杨阿敏:您在文化艺术出版社工作十年后,又调至《文艺研究》杂志社担任编辑工作十五年,在工作中应该审阅了不少的论文,请从期刊编辑的角度,谈谈您在审稿中常见的一些问题。
赵伯陶:文化艺术出版社因领导变更等原因,我于1998年经艺术研究院调整,调入《文艺研究》杂志社任文学编辑,2008年退休,又返聘五年。终因年近期颐的家母日渐衰老,需要照顾,65岁刚过即永久离开了编辑岗位。
论文编辑与图书编辑的工作有所区别,但异中有同,都可以视为能够实践“编学相济”的岗位。文通字顺是对论文写作的起码要求,然而不少研究古典文学的作者竟难达标,甚至包括教授乃至“博导”。文字不通者往往不自知,且自我感觉良好。有的人写作半文不白,实则逻辑混乱;有的人追求欧化句式,热衷于长句书写,其实前言不搭后语,缺少谓语或宾语的句子令读者不知所云。我曾经接触过一位博导研究员,出过不少书,发表过很多文章,还能获奖,但其文字水平实在不敢恭维,多在似通非通之间。这与一些编辑自身的文字水平相关,这些不合格的编辑常被貌似华丽的措辞所迷惑,以不通为通,结果助长并最终造就了文字如此不堪的“学者”。
文字表達而外,论文作者的文献功底也是目前学界堪忧的一大问题。有一些学者非常聪明,思辨能力极强,写文章也左右逢源,因而出名较早。然而如此学者投来杂志的文章却经不起文献的核查,辗转相引者姑且不论,即使出于元典的引文,不是篇名讹误,就是断章取义,甚至郢书燕说,完全是一副“六经注我”的气派。我有一个不够完整的经验:凡是从文献考据出发进行研究的学者,往往能够走得很远,至老不疲,学术之树常青。凡是从理论到理论进行研究的学者,聪明绝顶,“出道”甚早,却往往缺乏创新的持续力,晚年甚至靠吃老本维持一己的学术生命。

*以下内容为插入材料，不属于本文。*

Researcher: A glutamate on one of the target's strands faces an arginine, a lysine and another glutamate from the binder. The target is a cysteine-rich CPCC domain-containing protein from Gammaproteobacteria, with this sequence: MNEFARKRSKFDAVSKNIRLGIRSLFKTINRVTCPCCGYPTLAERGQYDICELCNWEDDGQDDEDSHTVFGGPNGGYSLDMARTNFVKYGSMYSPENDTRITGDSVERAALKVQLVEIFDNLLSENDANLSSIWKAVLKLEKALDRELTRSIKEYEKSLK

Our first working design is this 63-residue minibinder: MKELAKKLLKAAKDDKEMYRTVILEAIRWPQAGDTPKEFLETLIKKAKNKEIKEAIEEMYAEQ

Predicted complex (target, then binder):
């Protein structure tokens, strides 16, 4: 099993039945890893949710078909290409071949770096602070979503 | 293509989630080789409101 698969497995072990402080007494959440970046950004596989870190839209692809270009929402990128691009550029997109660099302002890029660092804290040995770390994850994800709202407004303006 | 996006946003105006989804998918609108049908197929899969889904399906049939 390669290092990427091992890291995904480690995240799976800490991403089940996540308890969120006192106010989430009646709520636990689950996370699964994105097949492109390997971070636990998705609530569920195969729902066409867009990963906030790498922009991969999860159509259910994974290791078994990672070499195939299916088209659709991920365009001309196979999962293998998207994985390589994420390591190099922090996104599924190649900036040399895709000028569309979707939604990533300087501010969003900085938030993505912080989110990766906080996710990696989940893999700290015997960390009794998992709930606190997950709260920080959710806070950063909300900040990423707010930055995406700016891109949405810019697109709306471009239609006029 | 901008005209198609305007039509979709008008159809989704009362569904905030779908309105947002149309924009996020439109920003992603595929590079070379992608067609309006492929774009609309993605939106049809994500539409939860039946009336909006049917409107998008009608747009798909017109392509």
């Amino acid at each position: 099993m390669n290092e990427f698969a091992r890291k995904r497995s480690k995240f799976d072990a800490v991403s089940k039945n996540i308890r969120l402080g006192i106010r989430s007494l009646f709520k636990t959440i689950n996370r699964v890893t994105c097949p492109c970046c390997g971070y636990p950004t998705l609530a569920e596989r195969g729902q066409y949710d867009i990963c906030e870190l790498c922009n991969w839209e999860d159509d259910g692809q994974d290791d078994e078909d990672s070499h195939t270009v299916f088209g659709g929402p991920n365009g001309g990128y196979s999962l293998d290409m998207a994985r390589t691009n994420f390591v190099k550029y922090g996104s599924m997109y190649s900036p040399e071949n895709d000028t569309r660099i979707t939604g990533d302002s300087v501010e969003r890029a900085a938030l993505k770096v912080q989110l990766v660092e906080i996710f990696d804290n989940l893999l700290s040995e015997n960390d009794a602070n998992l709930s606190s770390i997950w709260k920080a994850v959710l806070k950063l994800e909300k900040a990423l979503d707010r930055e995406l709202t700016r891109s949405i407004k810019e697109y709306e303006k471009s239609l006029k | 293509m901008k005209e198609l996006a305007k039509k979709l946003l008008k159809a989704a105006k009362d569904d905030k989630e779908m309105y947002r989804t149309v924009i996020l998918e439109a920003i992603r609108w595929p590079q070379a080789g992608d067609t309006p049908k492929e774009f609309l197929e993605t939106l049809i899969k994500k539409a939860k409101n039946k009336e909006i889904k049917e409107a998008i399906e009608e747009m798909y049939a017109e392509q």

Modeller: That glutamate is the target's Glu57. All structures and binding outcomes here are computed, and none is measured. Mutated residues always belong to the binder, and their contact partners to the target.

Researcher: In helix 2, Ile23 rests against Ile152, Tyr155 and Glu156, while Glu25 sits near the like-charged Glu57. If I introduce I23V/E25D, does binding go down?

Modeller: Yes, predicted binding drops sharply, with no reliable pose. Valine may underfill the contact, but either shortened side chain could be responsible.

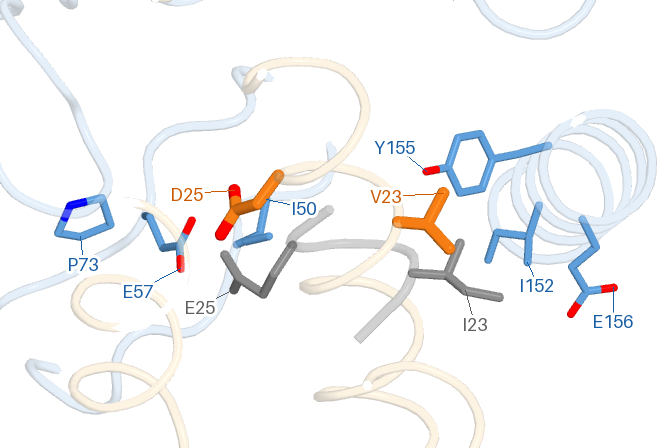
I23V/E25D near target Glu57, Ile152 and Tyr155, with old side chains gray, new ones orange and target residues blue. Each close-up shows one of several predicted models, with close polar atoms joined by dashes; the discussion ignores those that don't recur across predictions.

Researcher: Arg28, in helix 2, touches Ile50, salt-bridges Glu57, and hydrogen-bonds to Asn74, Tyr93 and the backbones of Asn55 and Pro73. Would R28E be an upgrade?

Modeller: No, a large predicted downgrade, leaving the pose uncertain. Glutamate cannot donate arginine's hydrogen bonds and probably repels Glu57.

一个人的文字修养,除个别有天赋者外,皆须经历一个艰苦训练的过程。我初至中华书局任编辑,由于长期绝缘于书面文化,文字就写不顺畅,一封致作者的信函也要经编辑室主任大刀阔斧地修改方能发出。后来经过三四年的努力,将近四十岁,文字才勉强过关。我与作者的交往中,对于文章立意新颖却文字整体欠通者,往往“现身说法”,开诚布公地说明文字通畅的重要性;此后在编辑加工中的修改润饰也几乎须从头到尾字斟句酌,一丝不苟,才能勉强面对读者。文章发表后,有些作者并不以为然,认为编辑多此一举,甚至是佛头著粪,点金成铁。然而一段时间以后,多数作者能够逐渐醒悟,正确反思自己以前的文字缺欠,有的作者还与我结为要好的朋友。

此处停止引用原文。